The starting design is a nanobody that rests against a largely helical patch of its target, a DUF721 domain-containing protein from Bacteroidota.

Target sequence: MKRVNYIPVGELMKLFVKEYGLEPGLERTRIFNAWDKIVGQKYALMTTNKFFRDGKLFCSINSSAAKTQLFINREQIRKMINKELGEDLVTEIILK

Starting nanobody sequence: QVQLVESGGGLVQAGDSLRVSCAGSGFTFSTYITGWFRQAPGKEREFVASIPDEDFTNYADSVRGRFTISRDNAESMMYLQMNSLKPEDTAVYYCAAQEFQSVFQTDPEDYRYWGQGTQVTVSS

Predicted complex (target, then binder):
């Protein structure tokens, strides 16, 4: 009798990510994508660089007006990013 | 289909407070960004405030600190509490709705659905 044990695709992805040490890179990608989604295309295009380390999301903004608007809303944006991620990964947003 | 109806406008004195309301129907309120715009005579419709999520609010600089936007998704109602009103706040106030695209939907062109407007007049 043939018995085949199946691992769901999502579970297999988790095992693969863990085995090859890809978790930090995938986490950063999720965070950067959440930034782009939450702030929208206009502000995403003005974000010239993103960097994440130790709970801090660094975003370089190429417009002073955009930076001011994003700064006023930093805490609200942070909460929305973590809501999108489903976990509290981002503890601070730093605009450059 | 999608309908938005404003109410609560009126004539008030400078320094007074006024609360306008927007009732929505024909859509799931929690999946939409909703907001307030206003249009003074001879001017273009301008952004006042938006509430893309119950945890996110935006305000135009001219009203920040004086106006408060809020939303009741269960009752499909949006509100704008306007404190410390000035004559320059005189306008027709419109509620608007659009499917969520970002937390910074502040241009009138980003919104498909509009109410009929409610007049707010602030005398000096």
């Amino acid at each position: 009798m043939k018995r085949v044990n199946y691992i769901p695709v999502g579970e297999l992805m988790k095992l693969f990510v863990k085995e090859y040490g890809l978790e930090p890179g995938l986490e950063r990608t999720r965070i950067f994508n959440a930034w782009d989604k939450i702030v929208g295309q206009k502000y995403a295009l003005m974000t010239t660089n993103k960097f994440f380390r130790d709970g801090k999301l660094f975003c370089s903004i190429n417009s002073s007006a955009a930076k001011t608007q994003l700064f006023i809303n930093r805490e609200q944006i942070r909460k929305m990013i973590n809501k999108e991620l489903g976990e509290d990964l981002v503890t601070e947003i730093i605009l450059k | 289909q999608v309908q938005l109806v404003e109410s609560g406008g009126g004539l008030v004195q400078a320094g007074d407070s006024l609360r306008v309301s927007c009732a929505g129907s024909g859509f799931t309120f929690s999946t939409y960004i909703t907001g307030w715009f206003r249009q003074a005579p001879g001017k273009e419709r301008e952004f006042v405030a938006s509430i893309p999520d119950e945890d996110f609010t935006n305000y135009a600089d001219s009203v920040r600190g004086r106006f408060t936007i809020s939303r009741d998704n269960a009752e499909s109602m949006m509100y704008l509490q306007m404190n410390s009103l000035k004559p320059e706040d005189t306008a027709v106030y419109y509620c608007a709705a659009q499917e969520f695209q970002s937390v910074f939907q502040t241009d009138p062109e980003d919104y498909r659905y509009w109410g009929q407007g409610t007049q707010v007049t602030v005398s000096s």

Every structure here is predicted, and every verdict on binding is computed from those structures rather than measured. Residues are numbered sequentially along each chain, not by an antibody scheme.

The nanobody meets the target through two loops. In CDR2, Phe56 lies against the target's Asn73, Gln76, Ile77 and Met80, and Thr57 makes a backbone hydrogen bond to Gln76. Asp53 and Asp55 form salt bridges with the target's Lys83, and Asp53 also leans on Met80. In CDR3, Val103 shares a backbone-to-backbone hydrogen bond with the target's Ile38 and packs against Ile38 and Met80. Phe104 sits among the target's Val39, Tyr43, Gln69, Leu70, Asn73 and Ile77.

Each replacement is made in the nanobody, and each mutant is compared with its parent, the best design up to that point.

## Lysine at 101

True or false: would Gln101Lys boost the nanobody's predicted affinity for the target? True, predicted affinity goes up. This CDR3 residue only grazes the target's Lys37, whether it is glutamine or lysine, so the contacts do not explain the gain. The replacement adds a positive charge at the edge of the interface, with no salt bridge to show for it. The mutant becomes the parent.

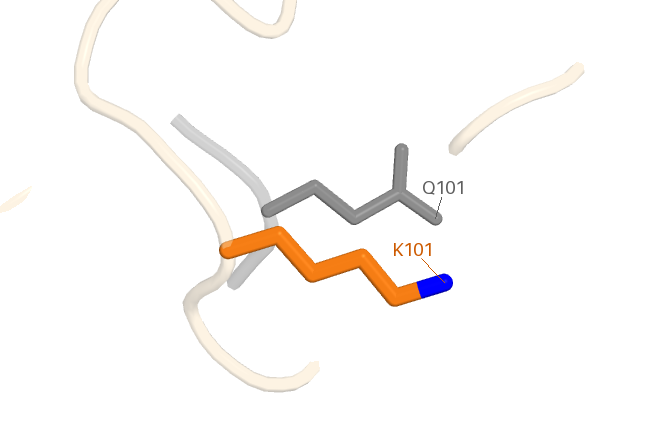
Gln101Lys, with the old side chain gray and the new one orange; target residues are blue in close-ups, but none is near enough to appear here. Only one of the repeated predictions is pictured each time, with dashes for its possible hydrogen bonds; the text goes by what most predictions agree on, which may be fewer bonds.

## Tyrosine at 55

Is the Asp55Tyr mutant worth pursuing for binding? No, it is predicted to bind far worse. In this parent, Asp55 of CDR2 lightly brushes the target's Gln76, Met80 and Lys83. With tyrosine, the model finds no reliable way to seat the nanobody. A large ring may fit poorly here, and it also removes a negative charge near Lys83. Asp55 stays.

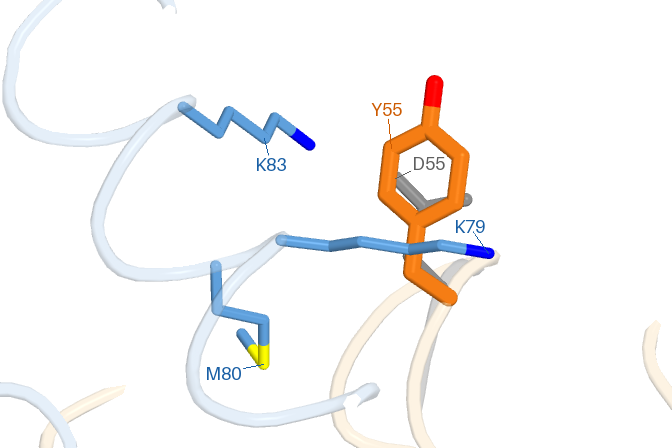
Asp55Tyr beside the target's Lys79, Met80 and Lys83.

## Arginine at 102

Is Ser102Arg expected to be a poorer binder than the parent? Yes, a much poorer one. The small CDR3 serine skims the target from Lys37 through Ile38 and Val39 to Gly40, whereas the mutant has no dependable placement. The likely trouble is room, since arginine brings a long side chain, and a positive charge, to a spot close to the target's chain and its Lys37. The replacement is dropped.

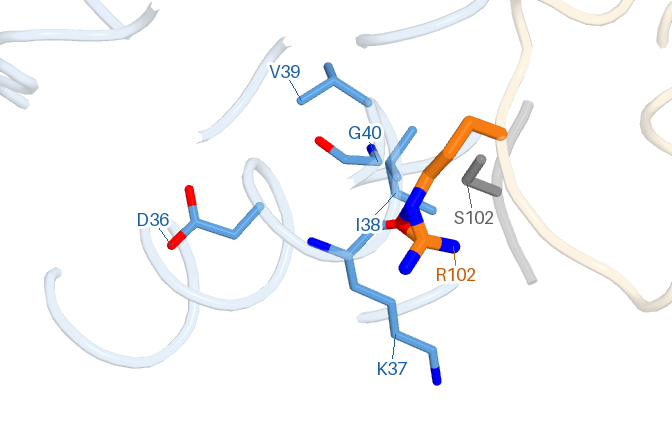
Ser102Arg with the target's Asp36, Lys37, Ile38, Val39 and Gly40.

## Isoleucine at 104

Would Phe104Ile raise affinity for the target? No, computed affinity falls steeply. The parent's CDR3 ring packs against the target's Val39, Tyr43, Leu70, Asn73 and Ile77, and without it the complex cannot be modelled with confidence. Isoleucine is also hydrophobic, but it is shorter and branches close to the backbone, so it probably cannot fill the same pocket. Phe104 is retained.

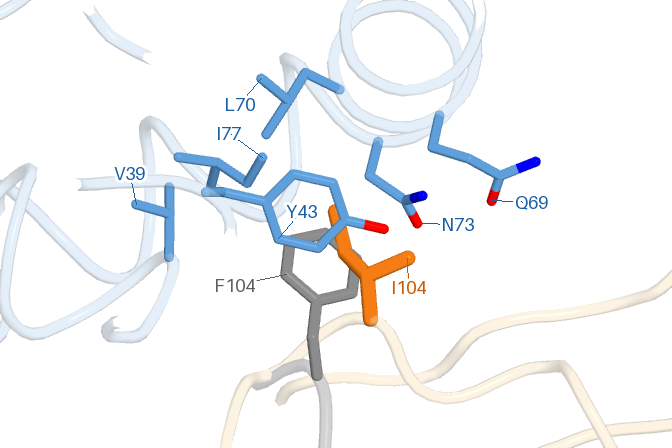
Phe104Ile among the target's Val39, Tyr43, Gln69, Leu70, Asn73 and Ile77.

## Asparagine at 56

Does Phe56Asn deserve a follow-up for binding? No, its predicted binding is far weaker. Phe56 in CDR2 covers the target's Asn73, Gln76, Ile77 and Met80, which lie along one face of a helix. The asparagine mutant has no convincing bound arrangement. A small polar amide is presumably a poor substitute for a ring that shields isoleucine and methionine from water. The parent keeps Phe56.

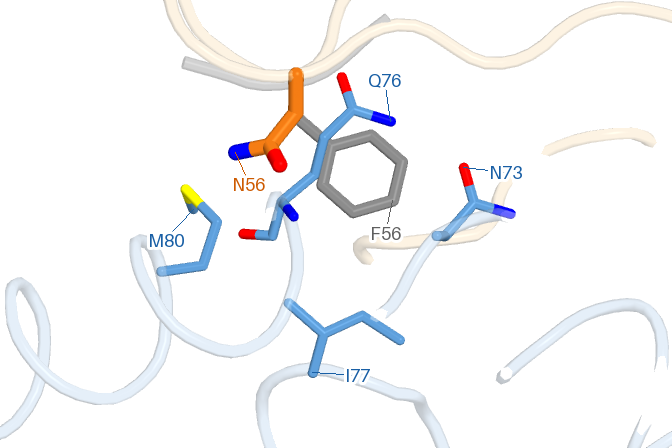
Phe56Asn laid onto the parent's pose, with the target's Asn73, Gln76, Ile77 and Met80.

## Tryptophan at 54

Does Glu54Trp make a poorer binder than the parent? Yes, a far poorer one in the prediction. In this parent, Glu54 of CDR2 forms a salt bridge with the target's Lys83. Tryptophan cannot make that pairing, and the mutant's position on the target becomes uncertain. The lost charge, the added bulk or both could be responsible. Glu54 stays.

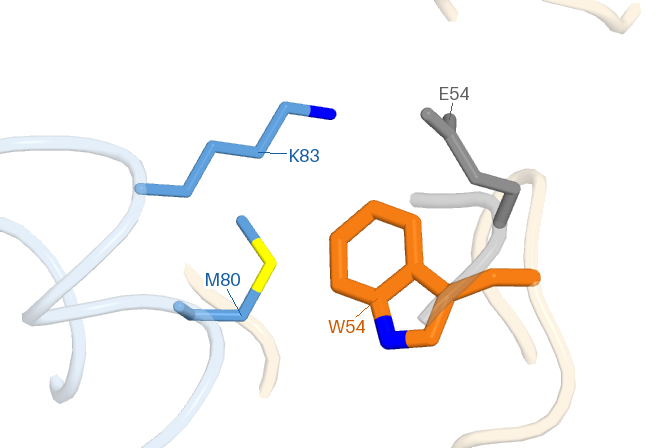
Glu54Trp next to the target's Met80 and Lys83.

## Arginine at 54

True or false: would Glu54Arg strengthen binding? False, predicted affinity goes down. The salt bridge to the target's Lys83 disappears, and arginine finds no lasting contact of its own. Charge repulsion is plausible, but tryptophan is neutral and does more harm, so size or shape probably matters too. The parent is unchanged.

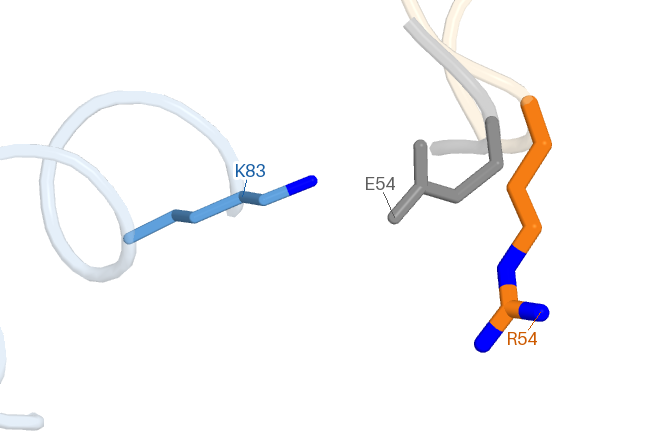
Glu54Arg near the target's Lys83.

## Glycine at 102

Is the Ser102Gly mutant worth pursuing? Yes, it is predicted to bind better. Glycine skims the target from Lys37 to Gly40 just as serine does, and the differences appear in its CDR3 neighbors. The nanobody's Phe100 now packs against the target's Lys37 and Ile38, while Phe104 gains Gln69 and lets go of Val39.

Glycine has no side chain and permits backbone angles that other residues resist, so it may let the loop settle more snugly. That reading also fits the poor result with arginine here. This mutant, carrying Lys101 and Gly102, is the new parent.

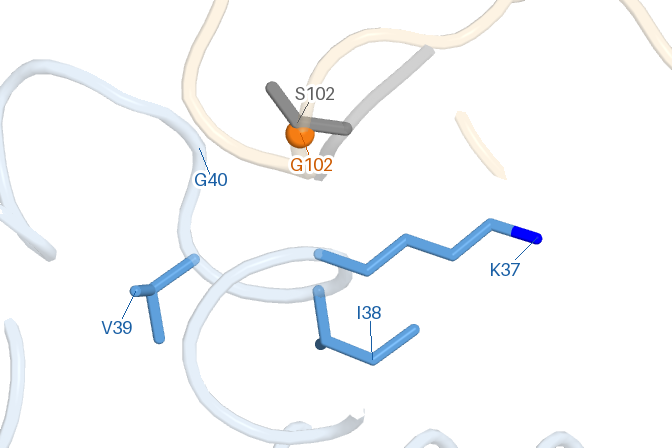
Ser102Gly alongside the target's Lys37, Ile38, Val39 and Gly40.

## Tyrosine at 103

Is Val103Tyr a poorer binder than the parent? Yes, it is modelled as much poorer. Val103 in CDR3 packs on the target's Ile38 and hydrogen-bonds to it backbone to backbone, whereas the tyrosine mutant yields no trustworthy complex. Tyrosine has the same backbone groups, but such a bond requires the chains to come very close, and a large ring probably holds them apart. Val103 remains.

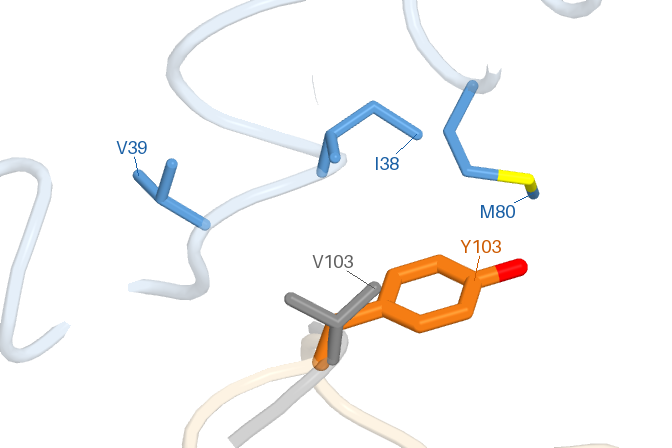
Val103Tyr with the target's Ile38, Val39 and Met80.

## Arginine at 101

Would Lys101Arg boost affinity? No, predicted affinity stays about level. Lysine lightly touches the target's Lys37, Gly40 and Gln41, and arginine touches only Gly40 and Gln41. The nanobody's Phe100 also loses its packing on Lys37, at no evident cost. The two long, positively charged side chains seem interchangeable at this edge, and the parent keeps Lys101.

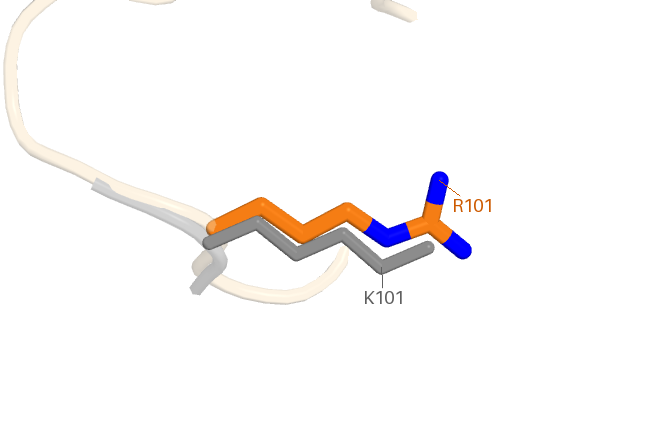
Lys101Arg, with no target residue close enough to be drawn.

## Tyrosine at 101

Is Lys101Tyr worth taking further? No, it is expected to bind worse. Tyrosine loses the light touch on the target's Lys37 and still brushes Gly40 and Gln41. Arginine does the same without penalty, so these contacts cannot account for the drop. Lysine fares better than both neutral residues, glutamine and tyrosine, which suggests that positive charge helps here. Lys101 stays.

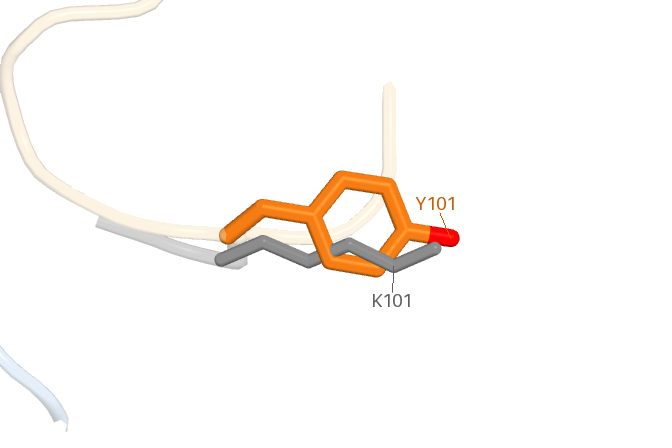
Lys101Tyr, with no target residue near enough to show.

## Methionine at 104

• [WHAT YOU SHOULD DO]: Of the records above, print only the lines from the one containing "## Isoleucine at 104" through the one containing "## Tryptophan at 54", inclusive and unaltered, leaving out pictures.

• [ANSWER AREA]:
## Isoleucine at 104

Would Phe104Ile raise affinity for the target? No, computed affinity falls steeply. The parent's CDR3 ring packs against the target's Val39, Tyr43, Leu70, Asn73 and Ile77, and without it the complex cannot be modelled with confidence. Isoleucine is also hydrophobic, but it is shorter and branches close to the backbone, so it probably cannot fill the same pocket. Phe104 is retained.

Phe104Ile among the target's Val39, Tyr43, Gln69, Leu70, Asn73 and Ile77.

## Asparagine at 56

Does Phe56Asn deserve a follow-up for binding? No, its predicted binding is far weaker. Phe56 in CDR2 covers the target's Asn73, Gln76, Ile77 and Met80, which lie along one face of a helix. The asparagine mutant has no convincing bound arrangement. A small polar amide is presumably a poor substitute for a ring that shields isoleucine and methionine from water. The parent keeps Phe56.

Phe56Asn laid onto the parent's pose, with the target's Asn73, Gln76, Ile77 and Met80.

## Tryptophan at 54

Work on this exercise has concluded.